Wilmers, reflecting on the difficulties women face in pursuit of ambitious professional lives has commented, "I didn't do consciousness-raising with my sisters in the late Sixties. I was married (to Stephen Frears) at the time and it seemed to me that if my consciousness were raised another millimetre I would go out of my mind".
Wilmers, who has been in editorial and financial charge since 1992, has ranged widely over the political and cultural spectrum, often creating public debate and controversy by challenging orthodoxy.
John Lanchester, a long-time contributor, has written that under Wilmer's editorship, "you can see the paper becoming more political and historical under her".

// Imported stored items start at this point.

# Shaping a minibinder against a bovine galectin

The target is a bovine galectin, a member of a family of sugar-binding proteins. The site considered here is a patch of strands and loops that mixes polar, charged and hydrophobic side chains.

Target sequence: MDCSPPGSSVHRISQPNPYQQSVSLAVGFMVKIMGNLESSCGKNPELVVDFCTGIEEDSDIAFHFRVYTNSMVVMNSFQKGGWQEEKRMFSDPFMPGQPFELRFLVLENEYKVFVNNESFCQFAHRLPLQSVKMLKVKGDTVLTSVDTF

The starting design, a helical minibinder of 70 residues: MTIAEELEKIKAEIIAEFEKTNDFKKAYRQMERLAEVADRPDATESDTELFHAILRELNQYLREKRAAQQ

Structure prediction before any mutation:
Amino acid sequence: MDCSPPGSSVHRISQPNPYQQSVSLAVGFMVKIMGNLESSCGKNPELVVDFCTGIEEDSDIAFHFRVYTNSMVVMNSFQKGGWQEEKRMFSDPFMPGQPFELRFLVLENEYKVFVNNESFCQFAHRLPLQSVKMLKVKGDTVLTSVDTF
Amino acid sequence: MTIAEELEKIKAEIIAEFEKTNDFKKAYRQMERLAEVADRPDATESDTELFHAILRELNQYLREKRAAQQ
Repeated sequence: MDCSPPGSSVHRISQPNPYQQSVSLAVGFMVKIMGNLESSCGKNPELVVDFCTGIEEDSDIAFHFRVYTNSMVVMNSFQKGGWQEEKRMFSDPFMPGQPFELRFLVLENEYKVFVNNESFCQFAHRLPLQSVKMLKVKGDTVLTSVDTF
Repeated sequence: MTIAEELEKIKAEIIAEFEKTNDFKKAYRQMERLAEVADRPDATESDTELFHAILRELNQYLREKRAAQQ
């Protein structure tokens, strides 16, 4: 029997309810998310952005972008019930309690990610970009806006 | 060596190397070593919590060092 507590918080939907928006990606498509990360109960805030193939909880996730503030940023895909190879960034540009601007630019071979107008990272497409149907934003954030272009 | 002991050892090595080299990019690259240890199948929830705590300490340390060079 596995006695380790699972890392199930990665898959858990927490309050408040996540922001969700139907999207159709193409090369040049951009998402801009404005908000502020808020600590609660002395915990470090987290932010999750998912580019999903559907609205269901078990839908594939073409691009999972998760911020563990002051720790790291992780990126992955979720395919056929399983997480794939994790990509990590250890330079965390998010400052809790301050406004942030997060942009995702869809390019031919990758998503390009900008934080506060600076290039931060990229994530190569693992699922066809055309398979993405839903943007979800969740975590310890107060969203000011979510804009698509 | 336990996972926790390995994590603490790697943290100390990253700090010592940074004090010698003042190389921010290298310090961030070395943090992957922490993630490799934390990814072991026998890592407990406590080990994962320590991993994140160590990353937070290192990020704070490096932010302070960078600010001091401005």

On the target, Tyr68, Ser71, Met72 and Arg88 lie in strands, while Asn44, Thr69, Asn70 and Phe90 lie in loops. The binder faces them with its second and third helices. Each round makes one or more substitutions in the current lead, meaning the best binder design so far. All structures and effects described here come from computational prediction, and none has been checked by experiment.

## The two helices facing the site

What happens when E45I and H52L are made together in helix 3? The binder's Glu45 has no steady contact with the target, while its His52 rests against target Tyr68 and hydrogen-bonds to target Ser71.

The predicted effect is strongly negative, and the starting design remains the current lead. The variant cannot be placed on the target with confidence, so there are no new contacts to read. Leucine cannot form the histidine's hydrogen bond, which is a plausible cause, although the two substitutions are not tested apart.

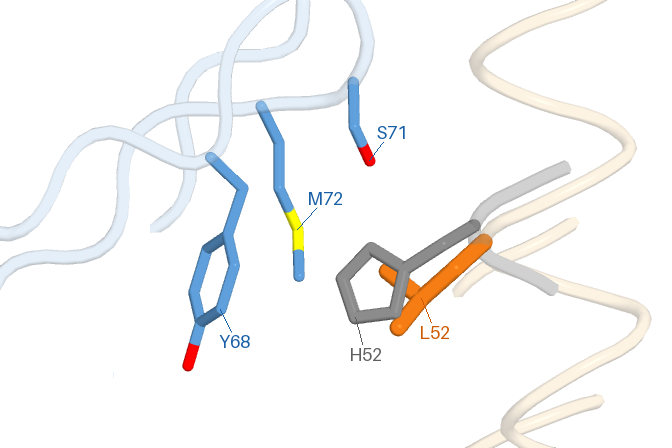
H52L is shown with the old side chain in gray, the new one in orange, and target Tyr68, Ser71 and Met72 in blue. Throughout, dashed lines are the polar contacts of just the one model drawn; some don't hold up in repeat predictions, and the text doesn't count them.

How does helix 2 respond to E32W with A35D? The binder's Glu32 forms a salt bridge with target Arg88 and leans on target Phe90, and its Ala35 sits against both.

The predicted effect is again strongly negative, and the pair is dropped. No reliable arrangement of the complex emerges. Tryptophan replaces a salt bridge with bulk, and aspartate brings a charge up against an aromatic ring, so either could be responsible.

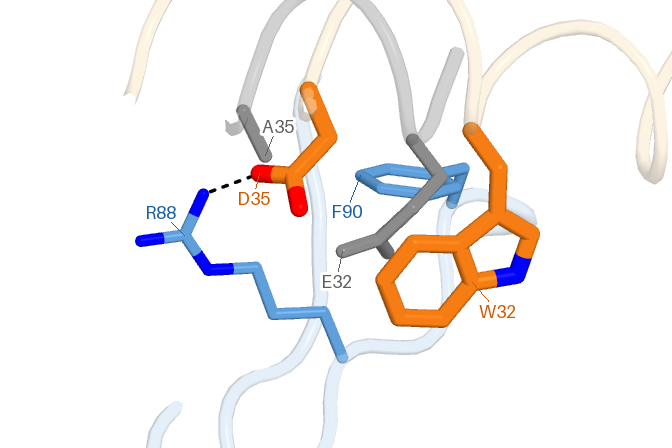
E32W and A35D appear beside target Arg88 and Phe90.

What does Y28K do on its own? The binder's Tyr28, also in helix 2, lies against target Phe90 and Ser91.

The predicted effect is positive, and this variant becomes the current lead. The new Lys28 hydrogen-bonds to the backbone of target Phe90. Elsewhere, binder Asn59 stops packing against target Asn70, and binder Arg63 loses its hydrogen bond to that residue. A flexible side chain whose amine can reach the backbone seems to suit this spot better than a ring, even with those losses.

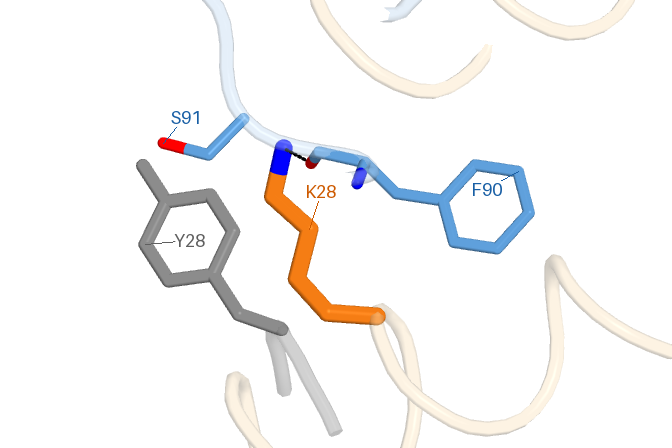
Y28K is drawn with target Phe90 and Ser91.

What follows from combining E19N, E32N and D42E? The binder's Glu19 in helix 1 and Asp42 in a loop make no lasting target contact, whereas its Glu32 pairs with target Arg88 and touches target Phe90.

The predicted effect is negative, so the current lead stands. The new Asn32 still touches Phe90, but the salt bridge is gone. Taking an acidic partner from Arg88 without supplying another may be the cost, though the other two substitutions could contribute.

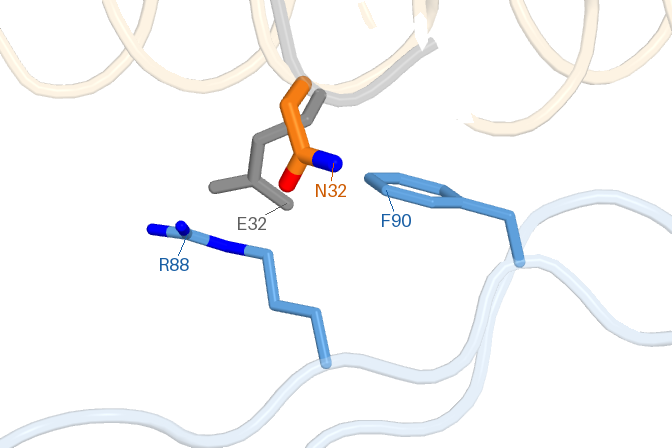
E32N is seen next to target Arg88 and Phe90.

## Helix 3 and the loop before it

Since 1980, the LRB has published more than 16,000 pieces, 10,000 under the somewhat misleading heading of book reviews.
Wilmers has written a review can "be more accomplished and more thoughtful than the book on whose existence it depends".

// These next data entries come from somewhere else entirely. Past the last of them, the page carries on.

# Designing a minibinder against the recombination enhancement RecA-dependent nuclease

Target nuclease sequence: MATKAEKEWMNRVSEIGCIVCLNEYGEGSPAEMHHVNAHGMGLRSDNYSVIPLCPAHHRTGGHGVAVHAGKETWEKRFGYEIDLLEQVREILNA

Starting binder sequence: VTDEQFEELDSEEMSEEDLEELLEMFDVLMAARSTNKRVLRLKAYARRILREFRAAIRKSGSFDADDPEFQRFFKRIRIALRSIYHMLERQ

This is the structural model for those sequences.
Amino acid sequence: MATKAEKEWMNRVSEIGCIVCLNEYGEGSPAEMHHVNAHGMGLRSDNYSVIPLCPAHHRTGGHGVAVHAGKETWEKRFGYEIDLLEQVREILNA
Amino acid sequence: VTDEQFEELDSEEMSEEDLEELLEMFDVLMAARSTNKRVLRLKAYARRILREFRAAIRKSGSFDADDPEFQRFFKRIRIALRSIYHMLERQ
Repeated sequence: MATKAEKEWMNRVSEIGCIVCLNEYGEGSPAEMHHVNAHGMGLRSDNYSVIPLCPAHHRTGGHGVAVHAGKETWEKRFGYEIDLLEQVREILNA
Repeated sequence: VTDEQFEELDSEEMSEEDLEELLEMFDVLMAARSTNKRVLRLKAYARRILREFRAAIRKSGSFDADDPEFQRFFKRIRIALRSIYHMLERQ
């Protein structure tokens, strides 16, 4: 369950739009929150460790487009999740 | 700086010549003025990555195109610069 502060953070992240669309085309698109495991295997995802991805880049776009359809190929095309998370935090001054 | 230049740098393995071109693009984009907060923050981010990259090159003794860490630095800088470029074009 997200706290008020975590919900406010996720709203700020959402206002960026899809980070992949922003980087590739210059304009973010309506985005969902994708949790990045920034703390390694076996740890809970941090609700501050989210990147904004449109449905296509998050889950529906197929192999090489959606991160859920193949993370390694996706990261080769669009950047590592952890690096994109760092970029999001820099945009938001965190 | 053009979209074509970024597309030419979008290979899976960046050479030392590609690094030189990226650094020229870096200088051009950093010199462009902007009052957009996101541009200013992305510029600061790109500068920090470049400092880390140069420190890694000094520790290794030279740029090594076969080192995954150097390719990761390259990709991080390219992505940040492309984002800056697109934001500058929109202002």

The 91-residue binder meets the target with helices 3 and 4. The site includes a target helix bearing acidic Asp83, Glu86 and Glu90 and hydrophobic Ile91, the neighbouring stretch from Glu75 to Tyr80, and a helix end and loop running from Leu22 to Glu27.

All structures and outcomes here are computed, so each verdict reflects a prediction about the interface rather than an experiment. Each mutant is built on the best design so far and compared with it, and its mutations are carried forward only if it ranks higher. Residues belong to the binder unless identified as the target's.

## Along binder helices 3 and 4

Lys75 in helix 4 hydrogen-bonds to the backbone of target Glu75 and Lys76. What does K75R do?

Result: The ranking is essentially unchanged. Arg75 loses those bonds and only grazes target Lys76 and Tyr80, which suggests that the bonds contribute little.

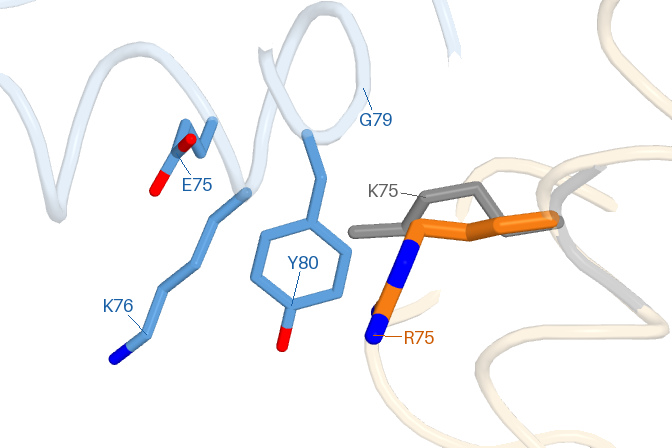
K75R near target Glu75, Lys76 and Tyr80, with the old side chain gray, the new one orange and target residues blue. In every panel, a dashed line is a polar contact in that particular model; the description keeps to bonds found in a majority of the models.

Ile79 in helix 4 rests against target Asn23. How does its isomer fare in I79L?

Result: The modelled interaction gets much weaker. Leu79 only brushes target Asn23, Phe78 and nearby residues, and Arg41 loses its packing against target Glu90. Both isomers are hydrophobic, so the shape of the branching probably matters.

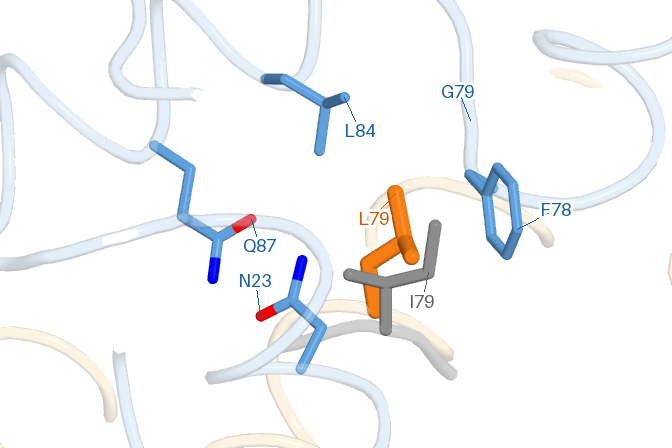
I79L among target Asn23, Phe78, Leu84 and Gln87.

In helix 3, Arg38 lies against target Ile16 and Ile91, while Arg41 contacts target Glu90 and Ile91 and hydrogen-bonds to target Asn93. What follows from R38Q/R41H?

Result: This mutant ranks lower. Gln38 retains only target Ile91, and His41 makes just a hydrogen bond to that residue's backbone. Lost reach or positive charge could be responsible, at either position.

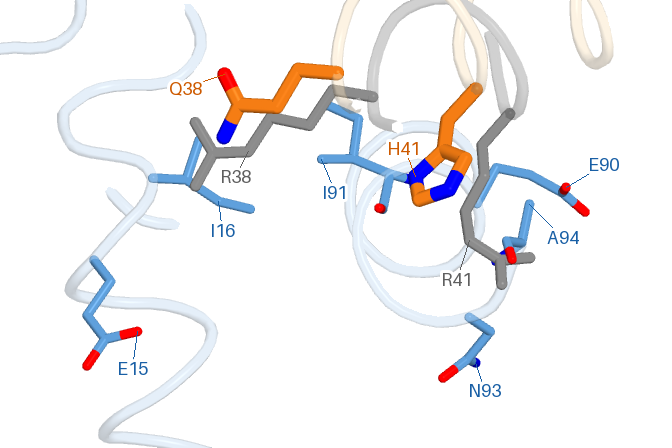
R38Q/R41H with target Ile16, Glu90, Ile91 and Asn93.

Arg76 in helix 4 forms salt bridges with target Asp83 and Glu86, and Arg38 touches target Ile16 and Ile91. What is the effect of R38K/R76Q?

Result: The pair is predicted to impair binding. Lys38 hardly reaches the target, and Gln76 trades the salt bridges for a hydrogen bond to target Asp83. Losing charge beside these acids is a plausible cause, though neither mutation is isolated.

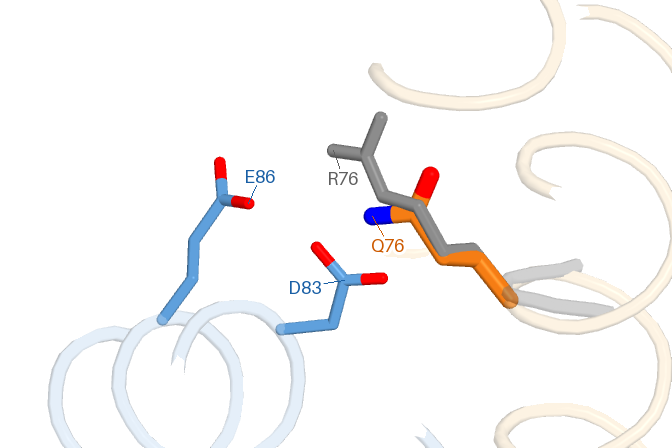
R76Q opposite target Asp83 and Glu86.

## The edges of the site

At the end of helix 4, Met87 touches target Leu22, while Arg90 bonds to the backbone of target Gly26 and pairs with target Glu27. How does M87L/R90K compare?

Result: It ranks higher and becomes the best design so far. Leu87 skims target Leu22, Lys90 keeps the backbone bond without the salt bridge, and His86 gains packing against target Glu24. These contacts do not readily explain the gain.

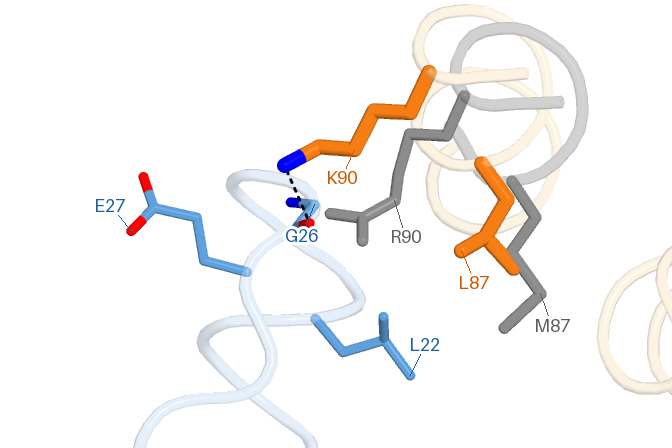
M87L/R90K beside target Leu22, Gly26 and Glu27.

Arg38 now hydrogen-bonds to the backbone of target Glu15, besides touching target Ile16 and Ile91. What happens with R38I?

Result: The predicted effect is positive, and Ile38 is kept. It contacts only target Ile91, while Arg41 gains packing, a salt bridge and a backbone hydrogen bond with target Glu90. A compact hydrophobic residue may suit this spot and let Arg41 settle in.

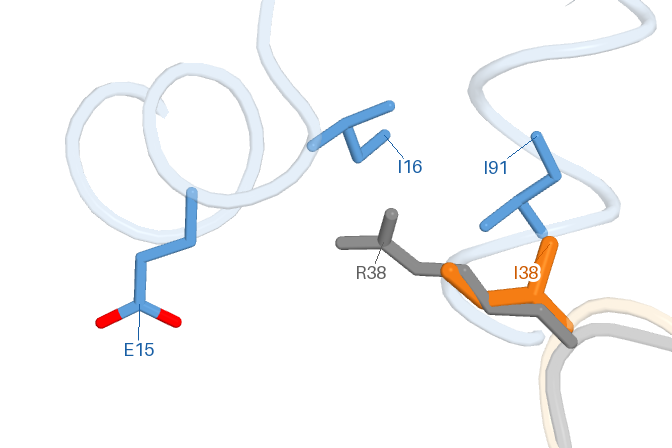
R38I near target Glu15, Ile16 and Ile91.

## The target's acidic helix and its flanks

Wilmers has championed longish articles and in particular review-essays running between 2500 and 4500 words, which Frank Kermode, one of the LRB's most prolific contributors, has said occupies a middle ground between a newspaper book review and a public lecture.
Few magazines would have the ability to publish Andrew O'Hagan's 60,000-word article on the 2017 London Grenfell fire or his 26,000-word piece on Julian Assange.

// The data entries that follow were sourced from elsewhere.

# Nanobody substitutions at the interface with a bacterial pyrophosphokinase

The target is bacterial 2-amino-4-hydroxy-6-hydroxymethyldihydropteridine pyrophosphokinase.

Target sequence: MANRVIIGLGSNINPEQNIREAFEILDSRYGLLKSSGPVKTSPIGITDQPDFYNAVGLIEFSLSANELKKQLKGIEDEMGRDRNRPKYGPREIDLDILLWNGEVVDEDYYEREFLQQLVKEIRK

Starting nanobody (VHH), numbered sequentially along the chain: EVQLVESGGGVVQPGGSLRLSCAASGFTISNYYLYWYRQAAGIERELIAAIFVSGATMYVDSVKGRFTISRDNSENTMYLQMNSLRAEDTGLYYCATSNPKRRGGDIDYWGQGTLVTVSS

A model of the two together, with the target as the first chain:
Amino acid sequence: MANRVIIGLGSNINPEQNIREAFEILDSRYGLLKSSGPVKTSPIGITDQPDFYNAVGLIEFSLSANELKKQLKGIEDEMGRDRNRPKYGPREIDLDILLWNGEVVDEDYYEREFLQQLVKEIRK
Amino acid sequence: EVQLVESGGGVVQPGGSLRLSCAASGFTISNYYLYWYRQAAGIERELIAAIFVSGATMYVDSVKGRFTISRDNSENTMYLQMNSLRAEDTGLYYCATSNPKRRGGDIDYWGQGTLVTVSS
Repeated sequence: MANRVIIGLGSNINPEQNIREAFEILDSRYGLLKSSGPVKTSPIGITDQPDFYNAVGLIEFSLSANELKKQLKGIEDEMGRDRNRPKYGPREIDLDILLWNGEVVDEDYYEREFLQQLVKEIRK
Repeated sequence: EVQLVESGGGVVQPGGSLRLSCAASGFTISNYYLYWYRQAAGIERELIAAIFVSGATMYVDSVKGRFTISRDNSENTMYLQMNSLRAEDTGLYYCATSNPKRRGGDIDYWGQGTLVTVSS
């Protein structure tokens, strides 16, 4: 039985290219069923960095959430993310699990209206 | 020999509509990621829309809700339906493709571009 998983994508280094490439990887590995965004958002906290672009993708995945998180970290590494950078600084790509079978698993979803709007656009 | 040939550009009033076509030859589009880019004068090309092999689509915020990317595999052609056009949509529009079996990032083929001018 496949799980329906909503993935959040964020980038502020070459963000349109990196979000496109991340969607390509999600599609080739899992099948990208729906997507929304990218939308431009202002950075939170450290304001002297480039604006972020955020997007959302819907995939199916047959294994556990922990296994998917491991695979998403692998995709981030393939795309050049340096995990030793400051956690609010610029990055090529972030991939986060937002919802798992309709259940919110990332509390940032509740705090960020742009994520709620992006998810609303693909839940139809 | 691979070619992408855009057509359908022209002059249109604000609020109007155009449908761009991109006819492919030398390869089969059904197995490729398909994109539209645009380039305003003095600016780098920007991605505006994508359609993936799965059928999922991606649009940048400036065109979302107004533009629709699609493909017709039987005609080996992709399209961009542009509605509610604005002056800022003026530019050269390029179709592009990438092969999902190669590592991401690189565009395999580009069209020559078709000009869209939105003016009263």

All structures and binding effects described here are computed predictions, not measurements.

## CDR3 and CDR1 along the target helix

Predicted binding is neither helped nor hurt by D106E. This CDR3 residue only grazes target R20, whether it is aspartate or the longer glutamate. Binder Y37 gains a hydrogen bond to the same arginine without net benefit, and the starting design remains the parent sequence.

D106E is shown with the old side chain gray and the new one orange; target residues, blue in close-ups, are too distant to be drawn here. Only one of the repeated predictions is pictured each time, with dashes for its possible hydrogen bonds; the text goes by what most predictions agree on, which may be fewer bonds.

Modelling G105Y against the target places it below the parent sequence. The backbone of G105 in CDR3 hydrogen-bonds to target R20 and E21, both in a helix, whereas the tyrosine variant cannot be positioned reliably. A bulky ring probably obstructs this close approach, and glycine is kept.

There were many conflicts, such as the libel action threatened over a Christopher Hitchens' article on Conrad Black, and the furore after Al Alvarez's ex-wife, Ursula Creagh, reviewed his book Life After Marriage: Scenes from a Divorce.
LRB had to apologise to Uri Geller, but now no one can now remember why.
Controversial articles abound. Hilary Mantel's 2013 article on 'Royal Bodies', which, inter alia, called the Duchess of Cambridge "a shop window mannequin", became front-page news and was criticised by David Cameron.
Mary Beard's words, "the United States had it coming" after 9/11 were taken partially out of context. As Wilmers observes, "Beard didn't quite say that, though she didn't wholly not".
Wilmers, herself Jewish, has published anti-Israeli articles, such as by Edward Said, over the Palestinian issue
When Seymour Hersh wrote that Pakistan must have known about the US raid that killed Osama bin Laden, the the article was so widely read that the LRB website crashed.
Bruce Chatwin's reproduced handwritten 1988 letter protesting against an article about Aids by John Ryle adds personal poignancy to its argument.
Elsewhere over the years, readers could find Jenny Diski imagining her own funeral; Alan Bennett reporting on the lady in the van in his drive, as well as his regular annual diary; Terry Castle recounting her complicated relationship with Susan Sontag; John Lanchester on the global financial crisis; Mary Beard on the public voice of women; and Amia Srinivasan asking, does anyone have the right to sex?
Marina Warner has said that its pages are always "enquiring, funny, political, ambivalent and filled with a sense of risk". All these elements are to the fore in an impressive archival anthology.
- London Review of Books: An Incomplete History, compiled by Sam Kinchin-Smith. Faber. $69.99.